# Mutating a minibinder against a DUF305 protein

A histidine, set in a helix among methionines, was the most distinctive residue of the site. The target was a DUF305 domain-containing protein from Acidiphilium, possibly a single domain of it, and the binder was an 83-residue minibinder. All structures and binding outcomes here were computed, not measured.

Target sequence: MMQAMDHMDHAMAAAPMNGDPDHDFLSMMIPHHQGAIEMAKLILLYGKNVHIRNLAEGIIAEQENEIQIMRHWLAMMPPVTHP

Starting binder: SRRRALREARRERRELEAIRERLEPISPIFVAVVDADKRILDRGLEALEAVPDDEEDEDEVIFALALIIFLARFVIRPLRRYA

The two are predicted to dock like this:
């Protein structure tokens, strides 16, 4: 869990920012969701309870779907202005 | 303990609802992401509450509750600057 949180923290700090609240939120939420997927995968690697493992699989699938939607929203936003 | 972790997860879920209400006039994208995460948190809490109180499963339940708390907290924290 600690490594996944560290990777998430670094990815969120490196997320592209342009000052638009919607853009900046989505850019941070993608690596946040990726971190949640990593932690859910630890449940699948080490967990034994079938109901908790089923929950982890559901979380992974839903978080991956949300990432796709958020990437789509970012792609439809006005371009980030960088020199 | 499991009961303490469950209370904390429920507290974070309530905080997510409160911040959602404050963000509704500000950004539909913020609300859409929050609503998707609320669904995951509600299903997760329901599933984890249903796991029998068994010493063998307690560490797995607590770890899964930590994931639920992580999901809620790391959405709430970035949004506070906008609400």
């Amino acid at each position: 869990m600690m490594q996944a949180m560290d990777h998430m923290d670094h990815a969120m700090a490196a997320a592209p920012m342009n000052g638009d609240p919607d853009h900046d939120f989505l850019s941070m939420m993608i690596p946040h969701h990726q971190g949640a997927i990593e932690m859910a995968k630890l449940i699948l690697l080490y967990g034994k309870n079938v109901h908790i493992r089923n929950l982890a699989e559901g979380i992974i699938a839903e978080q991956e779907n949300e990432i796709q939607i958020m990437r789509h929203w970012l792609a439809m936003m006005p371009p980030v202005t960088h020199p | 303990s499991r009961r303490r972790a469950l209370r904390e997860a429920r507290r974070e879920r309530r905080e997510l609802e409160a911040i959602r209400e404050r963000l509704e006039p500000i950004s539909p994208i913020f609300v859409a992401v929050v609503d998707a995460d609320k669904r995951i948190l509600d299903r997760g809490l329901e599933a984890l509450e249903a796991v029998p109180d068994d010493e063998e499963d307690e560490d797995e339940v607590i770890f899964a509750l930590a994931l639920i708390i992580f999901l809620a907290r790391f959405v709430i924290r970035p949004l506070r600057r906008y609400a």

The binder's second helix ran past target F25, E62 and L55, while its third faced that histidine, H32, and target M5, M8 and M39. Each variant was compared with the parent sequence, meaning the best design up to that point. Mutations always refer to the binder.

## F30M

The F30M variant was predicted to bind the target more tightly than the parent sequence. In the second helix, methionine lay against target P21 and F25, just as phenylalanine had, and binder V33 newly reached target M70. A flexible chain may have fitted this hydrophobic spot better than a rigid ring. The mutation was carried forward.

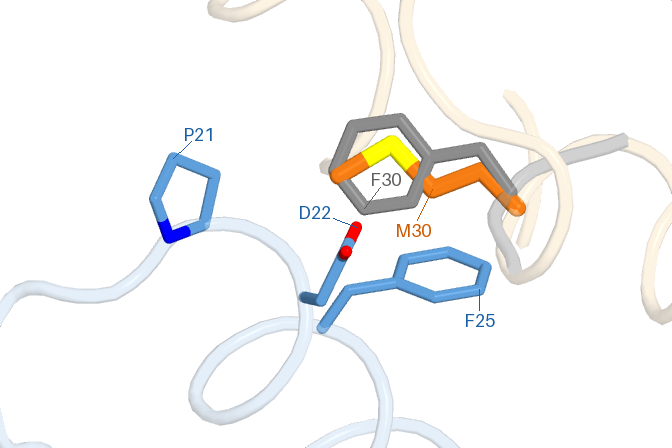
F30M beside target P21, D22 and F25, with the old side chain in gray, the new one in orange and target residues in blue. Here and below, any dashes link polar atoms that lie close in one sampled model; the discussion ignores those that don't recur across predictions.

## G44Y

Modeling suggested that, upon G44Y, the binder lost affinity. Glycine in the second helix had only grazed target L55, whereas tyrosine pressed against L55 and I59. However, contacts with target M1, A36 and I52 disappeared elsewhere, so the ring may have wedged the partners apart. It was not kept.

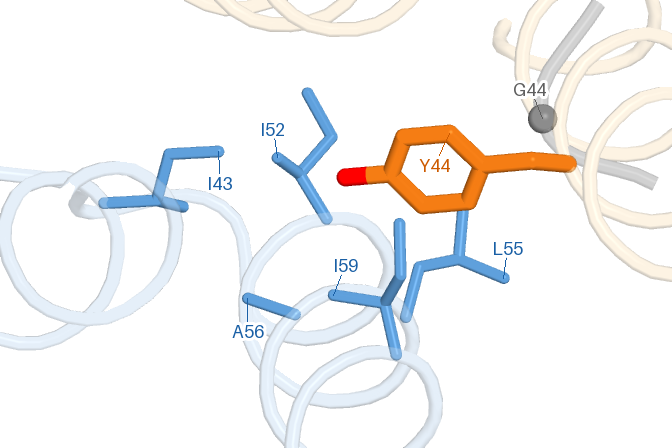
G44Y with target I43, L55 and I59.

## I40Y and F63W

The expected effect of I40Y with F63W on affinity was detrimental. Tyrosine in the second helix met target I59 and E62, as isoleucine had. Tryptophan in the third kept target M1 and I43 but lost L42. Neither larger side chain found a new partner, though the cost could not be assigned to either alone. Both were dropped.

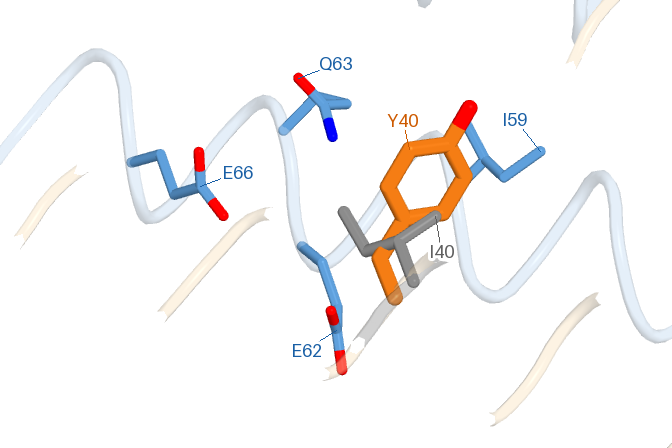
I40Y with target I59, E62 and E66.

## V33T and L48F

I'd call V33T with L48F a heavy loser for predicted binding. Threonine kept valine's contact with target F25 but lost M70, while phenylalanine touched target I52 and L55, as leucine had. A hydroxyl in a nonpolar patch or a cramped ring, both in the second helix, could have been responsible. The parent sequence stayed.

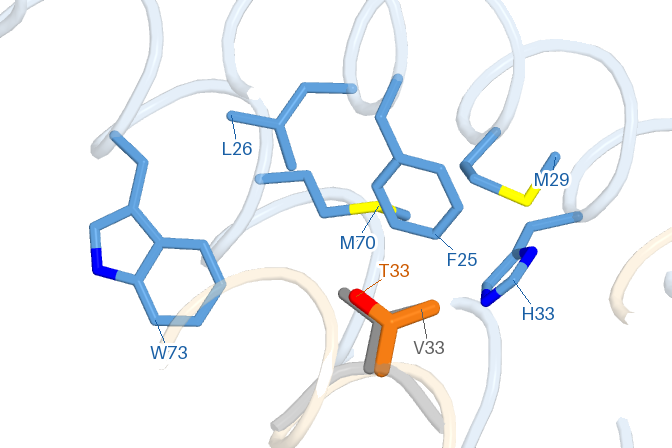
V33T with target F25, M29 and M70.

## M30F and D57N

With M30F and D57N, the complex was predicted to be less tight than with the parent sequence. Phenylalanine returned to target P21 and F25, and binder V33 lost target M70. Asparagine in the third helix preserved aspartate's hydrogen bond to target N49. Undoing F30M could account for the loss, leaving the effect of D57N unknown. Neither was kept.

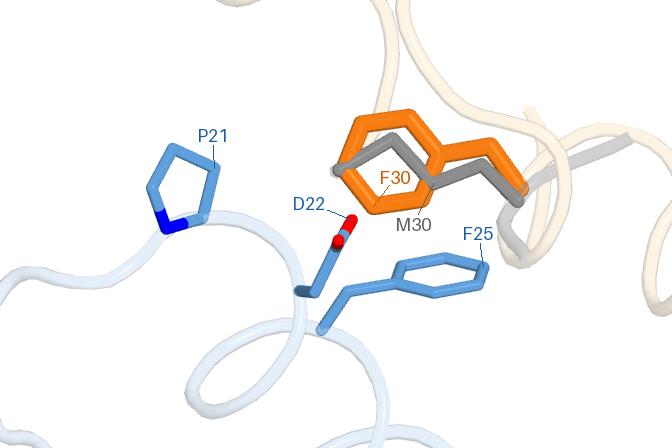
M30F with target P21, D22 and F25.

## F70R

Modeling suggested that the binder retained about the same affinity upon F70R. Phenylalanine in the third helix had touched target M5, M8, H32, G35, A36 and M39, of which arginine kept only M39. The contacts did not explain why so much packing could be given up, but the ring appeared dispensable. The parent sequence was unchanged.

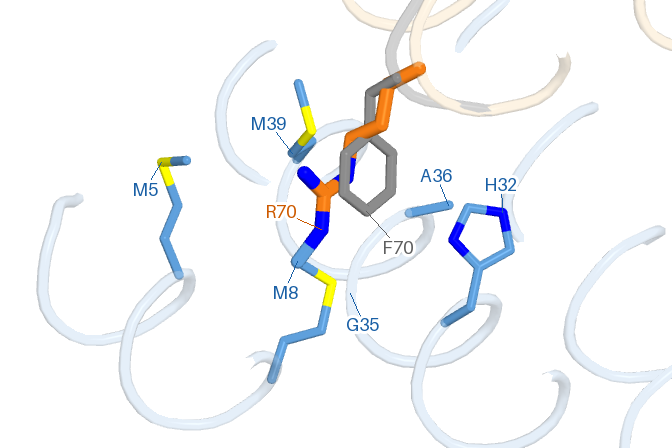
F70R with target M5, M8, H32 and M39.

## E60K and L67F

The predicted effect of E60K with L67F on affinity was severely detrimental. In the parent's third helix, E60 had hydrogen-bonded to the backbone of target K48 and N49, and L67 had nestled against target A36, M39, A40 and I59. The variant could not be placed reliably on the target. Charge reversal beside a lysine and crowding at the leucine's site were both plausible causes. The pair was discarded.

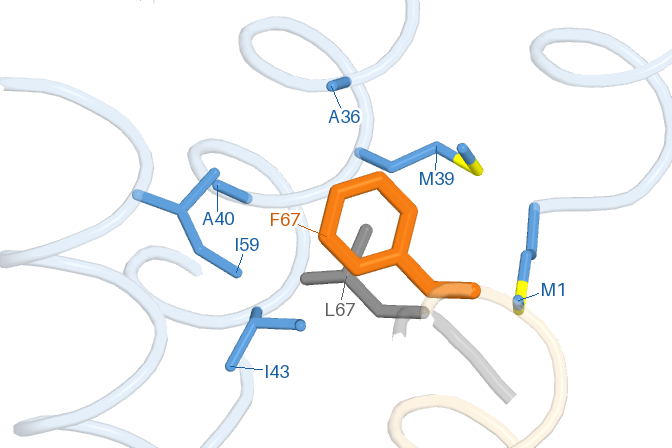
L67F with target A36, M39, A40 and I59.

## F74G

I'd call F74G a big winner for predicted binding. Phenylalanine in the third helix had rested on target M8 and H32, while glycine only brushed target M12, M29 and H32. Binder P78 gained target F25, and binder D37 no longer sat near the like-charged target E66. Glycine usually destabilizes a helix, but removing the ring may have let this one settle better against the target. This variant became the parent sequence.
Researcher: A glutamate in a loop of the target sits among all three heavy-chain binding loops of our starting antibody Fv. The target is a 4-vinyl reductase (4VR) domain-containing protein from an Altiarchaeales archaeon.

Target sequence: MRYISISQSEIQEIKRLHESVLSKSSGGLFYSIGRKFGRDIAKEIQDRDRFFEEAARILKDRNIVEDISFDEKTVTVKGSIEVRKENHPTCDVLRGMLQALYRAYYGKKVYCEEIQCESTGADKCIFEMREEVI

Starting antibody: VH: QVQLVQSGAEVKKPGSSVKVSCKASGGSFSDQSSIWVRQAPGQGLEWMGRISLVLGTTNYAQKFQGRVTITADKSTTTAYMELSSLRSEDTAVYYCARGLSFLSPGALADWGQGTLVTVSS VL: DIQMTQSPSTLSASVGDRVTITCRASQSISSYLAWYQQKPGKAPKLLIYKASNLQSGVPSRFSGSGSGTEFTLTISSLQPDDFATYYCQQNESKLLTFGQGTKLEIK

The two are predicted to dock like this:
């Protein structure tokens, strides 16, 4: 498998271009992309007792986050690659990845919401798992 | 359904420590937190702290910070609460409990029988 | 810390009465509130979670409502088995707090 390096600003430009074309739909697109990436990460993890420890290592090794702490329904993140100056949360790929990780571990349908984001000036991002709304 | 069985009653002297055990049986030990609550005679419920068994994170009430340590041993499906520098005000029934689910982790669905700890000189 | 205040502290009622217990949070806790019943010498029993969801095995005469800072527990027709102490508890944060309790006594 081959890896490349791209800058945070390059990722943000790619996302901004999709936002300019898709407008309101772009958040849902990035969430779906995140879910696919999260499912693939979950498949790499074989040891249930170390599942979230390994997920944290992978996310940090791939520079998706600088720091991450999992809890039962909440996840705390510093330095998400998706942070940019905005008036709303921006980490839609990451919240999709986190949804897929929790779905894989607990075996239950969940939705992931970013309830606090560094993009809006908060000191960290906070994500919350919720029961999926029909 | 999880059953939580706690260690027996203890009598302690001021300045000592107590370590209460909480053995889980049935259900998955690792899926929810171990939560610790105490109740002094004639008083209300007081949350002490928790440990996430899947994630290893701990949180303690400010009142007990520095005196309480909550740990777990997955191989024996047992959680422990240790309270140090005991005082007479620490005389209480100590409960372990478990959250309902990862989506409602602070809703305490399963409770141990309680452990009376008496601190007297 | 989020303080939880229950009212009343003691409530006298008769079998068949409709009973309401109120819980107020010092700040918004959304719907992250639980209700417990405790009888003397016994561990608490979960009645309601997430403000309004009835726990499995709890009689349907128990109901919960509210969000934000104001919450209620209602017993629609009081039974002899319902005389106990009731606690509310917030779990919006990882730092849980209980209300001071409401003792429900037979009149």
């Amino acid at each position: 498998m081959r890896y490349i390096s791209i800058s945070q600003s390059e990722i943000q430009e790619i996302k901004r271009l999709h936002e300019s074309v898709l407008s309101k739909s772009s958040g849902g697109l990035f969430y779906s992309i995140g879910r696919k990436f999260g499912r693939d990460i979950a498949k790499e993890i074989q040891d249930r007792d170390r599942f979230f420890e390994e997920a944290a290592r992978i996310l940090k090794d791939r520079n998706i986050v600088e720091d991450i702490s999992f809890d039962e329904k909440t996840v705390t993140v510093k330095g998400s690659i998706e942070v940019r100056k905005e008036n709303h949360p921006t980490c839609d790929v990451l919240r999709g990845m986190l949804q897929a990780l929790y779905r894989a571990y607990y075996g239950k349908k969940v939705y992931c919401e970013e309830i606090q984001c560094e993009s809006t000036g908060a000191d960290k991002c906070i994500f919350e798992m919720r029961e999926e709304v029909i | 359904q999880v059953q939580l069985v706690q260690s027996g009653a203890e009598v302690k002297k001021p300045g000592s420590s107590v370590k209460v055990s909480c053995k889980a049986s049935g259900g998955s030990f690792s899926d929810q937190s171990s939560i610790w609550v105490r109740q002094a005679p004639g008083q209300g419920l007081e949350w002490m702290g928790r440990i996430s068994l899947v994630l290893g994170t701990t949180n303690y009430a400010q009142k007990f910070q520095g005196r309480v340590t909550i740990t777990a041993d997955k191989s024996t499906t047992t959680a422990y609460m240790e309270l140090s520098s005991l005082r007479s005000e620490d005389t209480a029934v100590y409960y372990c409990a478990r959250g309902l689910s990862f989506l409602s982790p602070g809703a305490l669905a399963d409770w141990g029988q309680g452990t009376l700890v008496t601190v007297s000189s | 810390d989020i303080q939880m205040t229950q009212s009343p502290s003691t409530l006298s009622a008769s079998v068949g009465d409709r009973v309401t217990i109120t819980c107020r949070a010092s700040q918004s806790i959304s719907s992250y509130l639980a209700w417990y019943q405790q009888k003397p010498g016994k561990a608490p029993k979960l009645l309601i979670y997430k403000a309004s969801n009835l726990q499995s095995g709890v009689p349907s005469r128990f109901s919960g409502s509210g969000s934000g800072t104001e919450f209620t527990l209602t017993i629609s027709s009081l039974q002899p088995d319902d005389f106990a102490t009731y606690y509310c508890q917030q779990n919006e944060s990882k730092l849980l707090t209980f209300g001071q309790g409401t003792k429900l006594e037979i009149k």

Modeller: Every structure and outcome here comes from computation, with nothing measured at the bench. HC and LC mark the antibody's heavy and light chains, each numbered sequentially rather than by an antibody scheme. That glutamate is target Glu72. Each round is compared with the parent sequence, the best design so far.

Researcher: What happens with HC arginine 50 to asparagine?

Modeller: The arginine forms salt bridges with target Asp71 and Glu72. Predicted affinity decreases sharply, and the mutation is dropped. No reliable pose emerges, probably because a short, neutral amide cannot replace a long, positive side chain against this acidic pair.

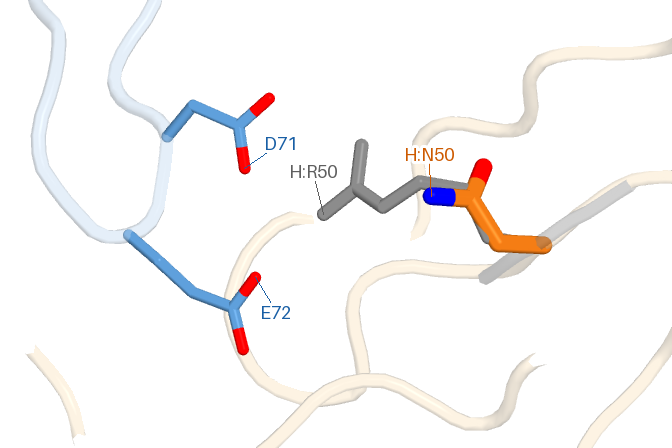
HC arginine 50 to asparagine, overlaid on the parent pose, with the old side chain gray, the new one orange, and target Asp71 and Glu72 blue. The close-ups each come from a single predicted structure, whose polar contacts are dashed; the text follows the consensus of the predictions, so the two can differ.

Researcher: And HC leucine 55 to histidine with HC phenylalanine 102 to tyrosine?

------------------------------------------------------------

### Task to complete
Only the lines above starting with the line with "The F30M variant" and going on through the line with "The expected effect" belong in the answer; repeat them exactly, minus any picture.

### Written solution
The F30M variant was predicted to bind the target more tightly than the parent sequence. In the second helix, methionine lay against target P21 and F25, just as phenylalanine had, and binder V33 newly reached target M70. A flexible chain may have fitted this hydrophobic spot better than a rigid ring. The mutation was carried forward.

F30M beside target P21, D22 and F25, with the old side chain in gray, the new one in orange and target residues in blue. Here and below, any dashes link polar atoms that lie close in one sampled model; the discussion ignores those that don't recur across predictions.

## G44Y

Modeling suggested that, upon G44Y, the binder lost affinity. Glycine in the second helix had only grazed target L55, whereas tyrosine pressed against L55 and I59. However, contacts with target M1, A36 and I52 disappeared elsewhere, so the ring may have wedged the partners apart. It was not kept.

G44Y with target I43, L55 and I59.

## I40Y and F63W

The expected effect of I40Y with F63W on affinity was detrimental. Tyrosine in the second helix met target I59 and E62, as isoleucine had. Tryptophan in the third kept target M1 and I43 but lost L42. Neither larger side chain found a new partner, though the cost could not be assigned to either alone. Both were dropped.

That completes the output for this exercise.